Material to process Start Marker

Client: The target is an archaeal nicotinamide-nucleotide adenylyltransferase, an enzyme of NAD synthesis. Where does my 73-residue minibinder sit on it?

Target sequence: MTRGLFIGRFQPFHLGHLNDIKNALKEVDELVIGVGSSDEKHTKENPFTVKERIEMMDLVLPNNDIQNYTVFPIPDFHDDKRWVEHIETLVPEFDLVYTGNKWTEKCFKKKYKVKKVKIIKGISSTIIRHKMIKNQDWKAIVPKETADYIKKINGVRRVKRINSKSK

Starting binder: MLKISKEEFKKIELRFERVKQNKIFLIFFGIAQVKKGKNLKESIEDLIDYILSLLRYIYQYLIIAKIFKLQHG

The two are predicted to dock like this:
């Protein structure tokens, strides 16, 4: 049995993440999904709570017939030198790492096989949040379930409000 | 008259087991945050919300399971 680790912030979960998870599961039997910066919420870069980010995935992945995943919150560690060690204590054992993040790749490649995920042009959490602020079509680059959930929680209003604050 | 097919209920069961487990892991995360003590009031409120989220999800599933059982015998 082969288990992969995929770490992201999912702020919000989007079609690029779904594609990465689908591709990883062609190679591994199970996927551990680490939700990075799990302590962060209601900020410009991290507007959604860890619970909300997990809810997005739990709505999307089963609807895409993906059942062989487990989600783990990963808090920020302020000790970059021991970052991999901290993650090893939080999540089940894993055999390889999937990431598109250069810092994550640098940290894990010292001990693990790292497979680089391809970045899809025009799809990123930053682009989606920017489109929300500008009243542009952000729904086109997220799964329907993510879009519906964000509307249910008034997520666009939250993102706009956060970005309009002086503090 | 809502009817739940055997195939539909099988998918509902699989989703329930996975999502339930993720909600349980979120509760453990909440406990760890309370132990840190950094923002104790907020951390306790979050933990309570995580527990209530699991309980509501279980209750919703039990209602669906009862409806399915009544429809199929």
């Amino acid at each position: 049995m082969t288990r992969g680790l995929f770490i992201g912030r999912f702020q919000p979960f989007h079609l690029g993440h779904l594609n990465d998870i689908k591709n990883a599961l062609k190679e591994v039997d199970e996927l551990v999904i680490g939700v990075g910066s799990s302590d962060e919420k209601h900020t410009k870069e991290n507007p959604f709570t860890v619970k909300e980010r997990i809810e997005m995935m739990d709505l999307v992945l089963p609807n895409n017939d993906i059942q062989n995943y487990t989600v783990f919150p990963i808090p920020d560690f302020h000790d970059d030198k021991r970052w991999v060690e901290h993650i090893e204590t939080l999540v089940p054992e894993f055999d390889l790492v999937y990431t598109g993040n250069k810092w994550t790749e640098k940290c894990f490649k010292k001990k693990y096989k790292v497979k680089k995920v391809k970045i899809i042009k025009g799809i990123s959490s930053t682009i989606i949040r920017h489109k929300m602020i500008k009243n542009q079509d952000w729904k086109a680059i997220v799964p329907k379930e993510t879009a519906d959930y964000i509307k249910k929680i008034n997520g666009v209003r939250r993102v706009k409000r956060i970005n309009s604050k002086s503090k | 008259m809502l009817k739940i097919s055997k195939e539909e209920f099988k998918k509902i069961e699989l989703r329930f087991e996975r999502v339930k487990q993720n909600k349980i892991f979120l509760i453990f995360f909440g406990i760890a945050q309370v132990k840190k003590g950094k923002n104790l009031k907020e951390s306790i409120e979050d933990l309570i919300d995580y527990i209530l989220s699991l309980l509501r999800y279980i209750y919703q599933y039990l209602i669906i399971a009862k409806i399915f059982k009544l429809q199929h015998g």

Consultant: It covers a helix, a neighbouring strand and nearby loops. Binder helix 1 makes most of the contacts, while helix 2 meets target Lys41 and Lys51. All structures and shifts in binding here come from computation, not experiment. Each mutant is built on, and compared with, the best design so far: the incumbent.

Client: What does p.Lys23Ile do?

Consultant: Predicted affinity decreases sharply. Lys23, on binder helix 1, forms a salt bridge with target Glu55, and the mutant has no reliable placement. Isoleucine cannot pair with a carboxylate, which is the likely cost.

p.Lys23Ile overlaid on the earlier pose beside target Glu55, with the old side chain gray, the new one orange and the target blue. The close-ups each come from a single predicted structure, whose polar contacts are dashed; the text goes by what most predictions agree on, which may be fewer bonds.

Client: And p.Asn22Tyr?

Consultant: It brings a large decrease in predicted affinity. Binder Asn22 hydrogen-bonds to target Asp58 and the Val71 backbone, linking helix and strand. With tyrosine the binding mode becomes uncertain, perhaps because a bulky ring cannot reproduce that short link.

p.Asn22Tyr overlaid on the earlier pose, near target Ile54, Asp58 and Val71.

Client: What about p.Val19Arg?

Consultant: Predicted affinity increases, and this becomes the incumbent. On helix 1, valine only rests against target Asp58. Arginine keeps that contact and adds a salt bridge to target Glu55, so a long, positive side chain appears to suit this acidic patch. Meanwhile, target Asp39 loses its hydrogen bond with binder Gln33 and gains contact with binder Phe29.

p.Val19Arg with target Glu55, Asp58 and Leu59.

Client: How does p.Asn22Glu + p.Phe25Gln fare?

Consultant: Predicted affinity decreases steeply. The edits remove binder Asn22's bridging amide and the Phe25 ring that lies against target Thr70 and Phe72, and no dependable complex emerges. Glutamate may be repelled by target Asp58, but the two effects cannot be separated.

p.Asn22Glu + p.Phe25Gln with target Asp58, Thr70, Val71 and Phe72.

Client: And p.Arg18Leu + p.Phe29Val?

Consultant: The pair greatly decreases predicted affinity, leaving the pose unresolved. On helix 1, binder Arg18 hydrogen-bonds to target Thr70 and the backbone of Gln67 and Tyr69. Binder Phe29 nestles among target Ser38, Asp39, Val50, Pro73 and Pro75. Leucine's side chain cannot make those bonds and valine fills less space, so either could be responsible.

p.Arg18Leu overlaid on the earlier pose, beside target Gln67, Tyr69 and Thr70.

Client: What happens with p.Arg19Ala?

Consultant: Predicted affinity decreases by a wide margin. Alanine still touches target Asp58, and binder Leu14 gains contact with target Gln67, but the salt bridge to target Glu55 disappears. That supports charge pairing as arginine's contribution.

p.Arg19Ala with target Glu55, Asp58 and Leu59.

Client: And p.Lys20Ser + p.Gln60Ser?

Material to process End Marker
Material to process Start Marker

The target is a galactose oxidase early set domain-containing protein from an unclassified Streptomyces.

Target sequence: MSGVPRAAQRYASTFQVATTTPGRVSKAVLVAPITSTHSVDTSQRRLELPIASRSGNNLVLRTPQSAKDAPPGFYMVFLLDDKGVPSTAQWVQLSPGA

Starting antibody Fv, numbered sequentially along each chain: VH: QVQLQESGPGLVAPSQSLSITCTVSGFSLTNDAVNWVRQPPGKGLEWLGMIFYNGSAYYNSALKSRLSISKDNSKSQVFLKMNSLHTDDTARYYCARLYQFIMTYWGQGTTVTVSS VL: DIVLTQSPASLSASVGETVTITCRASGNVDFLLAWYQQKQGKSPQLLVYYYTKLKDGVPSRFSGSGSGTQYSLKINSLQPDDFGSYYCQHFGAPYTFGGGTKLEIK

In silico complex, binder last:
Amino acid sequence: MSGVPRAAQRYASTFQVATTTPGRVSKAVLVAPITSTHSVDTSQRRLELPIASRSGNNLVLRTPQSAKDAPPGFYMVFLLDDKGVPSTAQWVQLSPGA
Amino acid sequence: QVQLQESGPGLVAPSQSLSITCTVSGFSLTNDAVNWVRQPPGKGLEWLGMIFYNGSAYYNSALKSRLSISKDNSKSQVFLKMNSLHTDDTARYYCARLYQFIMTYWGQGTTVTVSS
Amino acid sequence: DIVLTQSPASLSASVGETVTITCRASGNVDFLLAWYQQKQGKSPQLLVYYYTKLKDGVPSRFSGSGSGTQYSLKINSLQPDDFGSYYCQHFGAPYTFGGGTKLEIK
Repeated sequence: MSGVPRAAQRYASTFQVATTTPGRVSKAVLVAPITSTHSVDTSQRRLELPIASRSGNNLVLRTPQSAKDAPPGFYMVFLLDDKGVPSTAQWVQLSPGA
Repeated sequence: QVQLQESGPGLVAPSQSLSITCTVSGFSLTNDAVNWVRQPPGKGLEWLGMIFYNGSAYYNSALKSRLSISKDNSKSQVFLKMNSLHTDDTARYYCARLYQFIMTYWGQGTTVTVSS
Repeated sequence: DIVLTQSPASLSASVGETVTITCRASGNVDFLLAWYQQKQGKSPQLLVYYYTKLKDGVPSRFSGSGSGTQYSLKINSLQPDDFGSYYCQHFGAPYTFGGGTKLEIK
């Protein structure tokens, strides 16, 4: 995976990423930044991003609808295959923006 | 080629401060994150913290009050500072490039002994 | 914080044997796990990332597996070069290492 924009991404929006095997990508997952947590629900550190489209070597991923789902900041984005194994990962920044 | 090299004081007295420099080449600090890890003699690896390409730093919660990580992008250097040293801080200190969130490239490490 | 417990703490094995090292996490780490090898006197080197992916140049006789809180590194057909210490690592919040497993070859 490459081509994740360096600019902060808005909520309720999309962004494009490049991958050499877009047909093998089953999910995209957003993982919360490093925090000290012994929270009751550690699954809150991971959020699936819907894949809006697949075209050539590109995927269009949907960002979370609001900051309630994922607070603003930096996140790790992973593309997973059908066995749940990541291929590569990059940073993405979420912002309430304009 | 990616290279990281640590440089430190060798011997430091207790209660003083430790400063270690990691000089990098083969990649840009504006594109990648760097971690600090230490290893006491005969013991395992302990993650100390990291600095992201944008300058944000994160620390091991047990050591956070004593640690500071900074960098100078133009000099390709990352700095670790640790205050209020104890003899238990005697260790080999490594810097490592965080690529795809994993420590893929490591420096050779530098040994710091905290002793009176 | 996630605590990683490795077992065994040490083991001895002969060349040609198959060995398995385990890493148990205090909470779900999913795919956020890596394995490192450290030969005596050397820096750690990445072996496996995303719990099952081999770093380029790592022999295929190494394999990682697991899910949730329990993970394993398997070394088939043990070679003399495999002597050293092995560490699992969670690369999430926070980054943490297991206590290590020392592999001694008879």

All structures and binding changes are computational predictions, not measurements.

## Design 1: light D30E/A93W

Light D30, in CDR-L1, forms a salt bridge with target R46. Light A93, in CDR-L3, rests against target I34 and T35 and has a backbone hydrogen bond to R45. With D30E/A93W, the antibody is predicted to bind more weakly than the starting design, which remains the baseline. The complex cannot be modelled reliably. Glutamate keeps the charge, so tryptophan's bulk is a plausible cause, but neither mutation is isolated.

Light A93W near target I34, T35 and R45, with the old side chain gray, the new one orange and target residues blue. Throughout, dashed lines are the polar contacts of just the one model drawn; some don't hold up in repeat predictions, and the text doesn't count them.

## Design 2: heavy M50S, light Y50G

Material to process End Marker
Material to process Start Marker

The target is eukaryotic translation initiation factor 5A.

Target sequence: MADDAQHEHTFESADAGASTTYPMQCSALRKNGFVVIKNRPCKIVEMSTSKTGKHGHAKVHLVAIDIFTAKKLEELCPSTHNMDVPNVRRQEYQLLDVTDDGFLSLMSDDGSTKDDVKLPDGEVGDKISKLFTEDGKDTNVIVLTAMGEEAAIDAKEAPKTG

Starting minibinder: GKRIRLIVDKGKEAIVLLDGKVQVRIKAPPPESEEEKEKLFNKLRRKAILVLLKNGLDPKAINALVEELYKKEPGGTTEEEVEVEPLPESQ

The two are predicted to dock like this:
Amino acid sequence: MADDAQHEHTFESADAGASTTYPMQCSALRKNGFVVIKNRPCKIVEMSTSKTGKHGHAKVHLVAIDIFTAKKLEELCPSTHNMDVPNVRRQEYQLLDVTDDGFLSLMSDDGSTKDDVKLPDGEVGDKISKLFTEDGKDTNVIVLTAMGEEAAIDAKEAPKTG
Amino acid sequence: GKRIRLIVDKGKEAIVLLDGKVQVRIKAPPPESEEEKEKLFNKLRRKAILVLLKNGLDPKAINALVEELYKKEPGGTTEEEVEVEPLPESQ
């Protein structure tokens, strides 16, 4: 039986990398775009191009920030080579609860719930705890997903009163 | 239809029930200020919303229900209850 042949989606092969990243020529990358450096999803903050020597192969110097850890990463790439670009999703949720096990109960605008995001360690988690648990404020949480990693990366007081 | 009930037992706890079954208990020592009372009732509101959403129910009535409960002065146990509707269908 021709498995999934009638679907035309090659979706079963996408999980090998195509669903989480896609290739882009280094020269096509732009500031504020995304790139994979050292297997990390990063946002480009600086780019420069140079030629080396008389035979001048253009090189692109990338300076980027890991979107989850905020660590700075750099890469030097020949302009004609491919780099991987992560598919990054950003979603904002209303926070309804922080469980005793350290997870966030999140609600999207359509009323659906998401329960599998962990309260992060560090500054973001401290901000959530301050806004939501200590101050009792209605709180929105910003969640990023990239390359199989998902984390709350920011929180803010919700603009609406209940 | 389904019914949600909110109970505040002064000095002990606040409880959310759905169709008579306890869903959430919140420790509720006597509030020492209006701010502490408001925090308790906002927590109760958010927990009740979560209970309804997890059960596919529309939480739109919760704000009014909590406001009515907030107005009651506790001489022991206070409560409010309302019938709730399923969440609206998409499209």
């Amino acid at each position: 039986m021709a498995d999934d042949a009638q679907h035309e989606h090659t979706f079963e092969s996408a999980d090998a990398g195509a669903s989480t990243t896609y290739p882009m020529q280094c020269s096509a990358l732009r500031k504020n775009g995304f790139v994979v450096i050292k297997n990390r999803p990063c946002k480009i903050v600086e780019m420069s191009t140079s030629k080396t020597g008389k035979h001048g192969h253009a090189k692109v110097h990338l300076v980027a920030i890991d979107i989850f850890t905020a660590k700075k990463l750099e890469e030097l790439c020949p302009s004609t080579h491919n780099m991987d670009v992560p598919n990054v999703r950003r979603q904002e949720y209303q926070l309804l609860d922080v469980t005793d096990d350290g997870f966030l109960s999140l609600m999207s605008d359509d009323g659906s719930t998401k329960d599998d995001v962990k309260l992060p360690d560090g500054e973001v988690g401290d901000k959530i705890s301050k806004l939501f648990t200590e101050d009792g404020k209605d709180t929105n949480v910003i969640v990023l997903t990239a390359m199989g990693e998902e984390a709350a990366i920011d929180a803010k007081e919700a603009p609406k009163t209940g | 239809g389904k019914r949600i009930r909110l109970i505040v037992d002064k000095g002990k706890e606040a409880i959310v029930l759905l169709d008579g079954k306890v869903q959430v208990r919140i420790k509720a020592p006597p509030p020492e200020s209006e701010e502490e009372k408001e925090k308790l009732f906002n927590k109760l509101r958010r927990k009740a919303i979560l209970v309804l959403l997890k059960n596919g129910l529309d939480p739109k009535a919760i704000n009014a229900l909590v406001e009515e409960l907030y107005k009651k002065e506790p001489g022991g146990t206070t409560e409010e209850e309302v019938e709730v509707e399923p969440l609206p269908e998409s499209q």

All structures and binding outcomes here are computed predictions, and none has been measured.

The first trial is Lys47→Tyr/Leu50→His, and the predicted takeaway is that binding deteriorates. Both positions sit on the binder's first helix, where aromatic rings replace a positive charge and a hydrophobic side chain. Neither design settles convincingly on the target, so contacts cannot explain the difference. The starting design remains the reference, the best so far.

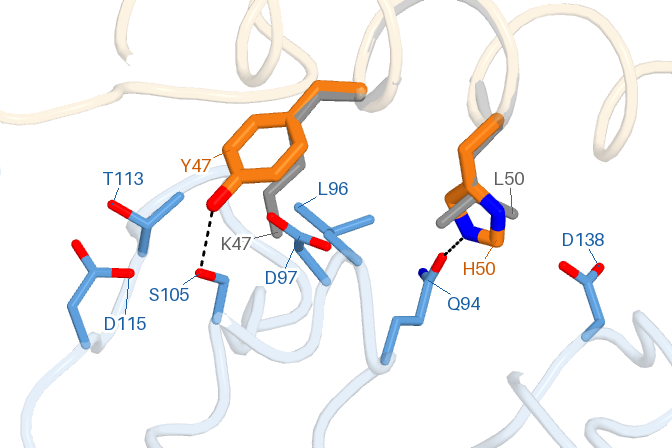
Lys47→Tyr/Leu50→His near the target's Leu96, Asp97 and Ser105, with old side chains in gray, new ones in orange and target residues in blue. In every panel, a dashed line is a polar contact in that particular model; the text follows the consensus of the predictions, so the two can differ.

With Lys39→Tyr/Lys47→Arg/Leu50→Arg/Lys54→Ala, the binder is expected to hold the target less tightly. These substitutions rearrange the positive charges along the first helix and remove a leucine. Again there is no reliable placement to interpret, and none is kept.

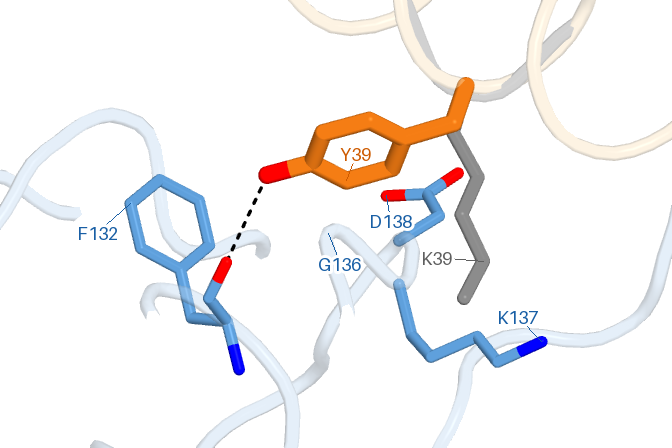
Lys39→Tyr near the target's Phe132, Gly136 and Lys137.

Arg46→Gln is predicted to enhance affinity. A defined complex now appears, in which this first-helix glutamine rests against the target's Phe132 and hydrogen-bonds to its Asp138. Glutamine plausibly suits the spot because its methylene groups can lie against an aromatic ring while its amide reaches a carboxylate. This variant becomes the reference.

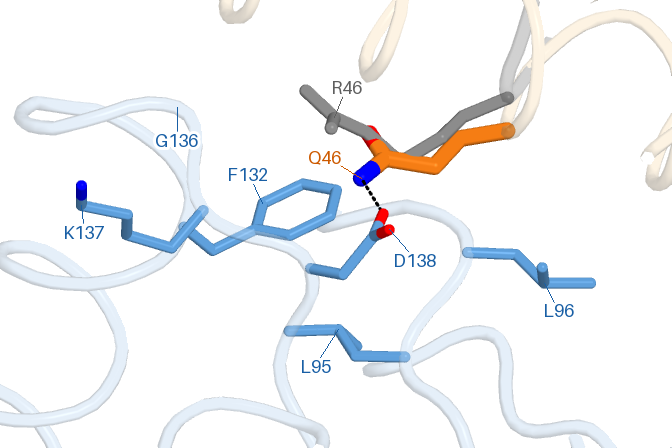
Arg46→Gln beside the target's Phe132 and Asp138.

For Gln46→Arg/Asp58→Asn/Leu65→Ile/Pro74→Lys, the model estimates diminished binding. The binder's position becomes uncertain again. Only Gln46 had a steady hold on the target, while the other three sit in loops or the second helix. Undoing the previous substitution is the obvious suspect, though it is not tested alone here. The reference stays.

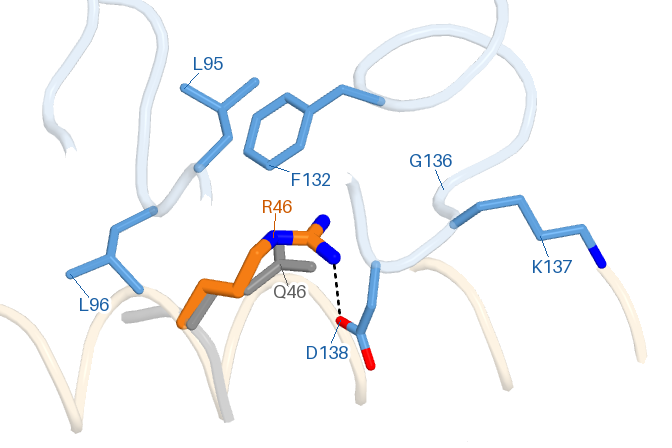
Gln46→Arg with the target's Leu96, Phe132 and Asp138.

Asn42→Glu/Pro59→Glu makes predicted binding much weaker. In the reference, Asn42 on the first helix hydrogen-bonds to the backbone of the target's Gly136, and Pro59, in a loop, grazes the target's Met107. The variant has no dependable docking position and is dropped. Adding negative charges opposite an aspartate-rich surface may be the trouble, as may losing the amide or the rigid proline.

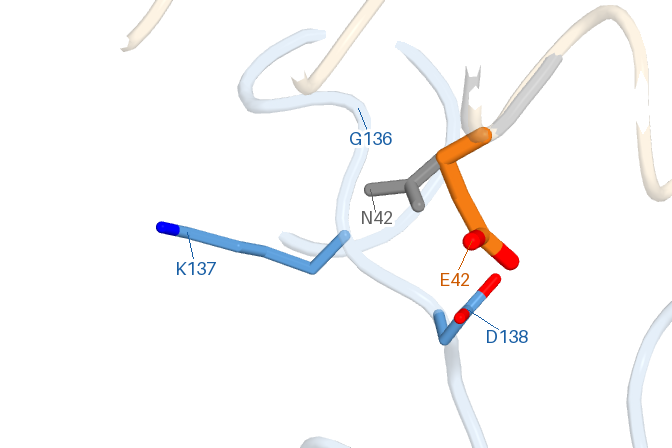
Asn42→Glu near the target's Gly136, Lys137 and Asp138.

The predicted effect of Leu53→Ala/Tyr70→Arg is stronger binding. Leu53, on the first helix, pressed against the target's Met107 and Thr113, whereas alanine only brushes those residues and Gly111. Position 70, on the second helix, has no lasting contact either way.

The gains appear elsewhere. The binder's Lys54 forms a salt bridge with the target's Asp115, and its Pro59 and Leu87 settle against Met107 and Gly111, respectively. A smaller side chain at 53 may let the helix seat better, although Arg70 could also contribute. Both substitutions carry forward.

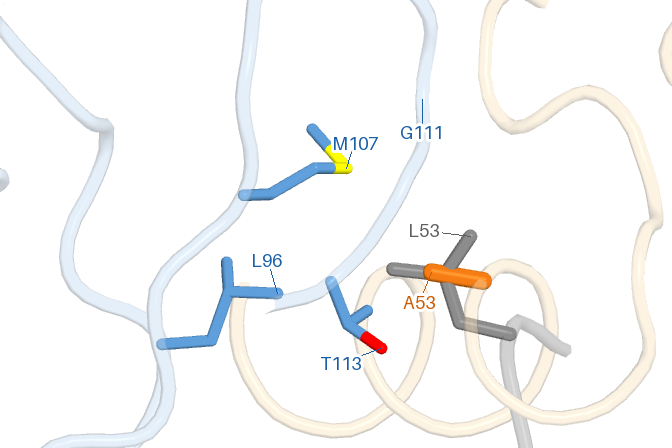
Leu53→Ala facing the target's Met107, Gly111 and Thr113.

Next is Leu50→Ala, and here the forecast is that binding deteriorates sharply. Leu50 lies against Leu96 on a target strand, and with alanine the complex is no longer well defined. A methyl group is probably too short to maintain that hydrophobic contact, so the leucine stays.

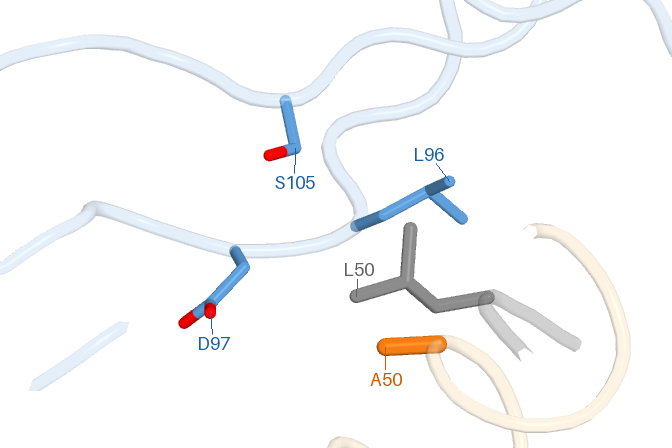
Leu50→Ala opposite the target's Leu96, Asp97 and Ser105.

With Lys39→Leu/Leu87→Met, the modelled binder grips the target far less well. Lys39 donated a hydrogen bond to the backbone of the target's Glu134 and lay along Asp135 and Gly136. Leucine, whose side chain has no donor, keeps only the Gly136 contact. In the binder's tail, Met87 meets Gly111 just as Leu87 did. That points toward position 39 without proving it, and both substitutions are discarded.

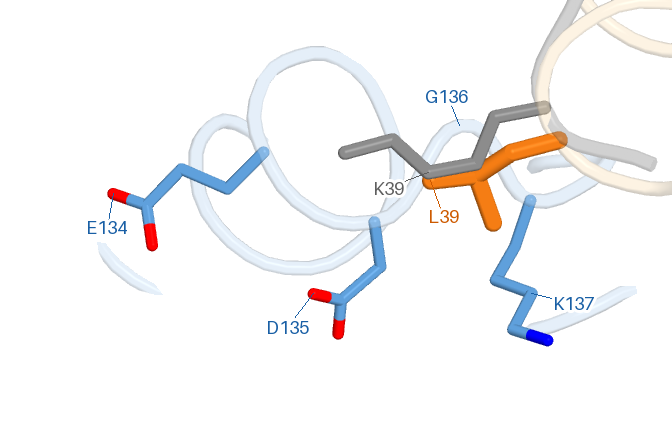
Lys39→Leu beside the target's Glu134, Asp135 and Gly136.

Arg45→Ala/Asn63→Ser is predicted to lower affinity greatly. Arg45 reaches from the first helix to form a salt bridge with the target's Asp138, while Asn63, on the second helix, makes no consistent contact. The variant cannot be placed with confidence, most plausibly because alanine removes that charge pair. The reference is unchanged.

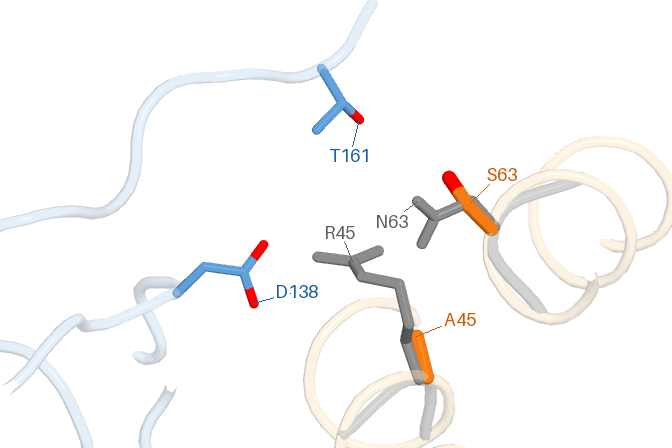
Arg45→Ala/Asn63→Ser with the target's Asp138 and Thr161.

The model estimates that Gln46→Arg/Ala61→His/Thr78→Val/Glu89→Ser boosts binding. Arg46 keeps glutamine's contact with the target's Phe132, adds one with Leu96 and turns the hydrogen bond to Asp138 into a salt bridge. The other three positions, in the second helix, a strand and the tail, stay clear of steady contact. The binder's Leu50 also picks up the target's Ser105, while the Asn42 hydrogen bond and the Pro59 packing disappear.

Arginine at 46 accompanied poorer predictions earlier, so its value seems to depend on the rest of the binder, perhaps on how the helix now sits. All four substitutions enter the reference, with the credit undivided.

Material to process End Marker

- **Instructions to follow**
Each line in the listing above from the one containing "All structures and binding changes" through the one containing "## Design 1: light D30E/A93W" should be repeated exactly, and no other line.

- **Response area**
All structures and binding changes are computational predictions, not measurements.

## Design 1: light D30E/A93W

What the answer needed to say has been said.